**Task brief**
Whenever a line carries the word "bonds", pull it out of the entries.

**Available data**

====

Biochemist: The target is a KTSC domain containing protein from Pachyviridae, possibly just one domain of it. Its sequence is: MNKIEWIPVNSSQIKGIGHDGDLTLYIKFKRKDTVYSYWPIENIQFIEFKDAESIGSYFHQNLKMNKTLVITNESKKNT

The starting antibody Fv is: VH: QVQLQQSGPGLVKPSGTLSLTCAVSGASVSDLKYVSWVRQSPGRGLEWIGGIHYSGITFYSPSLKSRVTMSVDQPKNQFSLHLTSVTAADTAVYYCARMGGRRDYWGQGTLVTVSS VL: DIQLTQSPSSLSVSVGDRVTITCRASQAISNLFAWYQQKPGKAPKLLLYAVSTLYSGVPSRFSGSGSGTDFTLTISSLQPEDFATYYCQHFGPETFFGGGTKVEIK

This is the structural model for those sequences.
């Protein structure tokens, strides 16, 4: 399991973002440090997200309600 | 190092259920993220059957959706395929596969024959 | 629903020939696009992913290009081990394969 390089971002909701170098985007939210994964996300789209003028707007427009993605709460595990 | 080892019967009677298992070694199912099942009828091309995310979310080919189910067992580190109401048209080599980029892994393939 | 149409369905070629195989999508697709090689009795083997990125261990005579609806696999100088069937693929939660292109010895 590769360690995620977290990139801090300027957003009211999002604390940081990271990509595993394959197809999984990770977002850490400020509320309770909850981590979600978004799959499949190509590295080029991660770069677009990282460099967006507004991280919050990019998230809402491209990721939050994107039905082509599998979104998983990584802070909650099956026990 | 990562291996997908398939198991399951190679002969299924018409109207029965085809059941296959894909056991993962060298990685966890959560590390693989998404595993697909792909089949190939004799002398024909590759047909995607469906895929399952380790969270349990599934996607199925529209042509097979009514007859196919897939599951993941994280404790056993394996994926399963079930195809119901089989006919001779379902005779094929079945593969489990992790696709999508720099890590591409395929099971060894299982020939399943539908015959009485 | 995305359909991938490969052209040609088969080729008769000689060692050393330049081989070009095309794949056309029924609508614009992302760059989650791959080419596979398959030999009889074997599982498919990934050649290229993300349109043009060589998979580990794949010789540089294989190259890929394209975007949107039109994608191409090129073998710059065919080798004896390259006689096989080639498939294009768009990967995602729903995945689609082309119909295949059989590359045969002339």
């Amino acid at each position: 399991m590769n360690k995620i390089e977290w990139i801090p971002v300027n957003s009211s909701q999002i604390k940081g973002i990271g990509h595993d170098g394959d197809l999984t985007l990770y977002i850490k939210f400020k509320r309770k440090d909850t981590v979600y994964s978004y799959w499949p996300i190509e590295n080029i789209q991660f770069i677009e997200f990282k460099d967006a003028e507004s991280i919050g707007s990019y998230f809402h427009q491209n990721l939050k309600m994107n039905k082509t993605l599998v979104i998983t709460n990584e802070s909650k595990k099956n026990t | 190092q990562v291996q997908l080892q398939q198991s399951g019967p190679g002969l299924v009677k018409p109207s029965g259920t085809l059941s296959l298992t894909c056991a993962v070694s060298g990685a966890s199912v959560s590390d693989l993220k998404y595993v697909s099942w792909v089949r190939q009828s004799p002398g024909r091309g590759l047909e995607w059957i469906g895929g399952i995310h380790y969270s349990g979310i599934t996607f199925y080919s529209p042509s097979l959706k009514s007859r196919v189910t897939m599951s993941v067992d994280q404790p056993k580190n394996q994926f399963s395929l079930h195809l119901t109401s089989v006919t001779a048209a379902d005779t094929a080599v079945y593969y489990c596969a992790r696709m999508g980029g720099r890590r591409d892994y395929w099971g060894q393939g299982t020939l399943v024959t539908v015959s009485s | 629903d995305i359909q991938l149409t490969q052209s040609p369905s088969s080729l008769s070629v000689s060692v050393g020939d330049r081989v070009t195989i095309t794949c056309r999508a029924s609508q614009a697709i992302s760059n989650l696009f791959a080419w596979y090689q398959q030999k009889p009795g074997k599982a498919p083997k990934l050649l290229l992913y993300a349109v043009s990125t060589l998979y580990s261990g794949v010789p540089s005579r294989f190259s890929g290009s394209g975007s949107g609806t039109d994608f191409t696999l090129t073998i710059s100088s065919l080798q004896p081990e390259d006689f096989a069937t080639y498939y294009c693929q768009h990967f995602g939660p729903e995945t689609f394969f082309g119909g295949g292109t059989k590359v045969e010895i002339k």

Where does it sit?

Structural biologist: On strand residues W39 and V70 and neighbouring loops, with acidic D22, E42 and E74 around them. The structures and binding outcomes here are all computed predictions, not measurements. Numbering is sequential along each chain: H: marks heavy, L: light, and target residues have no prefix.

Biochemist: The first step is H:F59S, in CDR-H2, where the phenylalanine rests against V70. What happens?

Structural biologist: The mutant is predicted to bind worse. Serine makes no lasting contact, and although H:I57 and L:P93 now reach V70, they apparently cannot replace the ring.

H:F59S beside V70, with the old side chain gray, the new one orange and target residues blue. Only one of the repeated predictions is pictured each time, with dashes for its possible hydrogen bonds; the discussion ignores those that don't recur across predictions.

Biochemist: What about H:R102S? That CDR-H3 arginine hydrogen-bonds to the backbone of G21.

====

**Answer to this exercise**
H:F59S beside V70, with the old side chain gray, the new one orange and target residues blue. Only one of the repeated predictions is pictured each time, with dashes for its possible hydrogen bonds; the discussion ignores those that don't recur across predictions.
Biochemist: What about H:R102S? That CDR-H3 arginine hydrogen-bonds to the backbone of G21.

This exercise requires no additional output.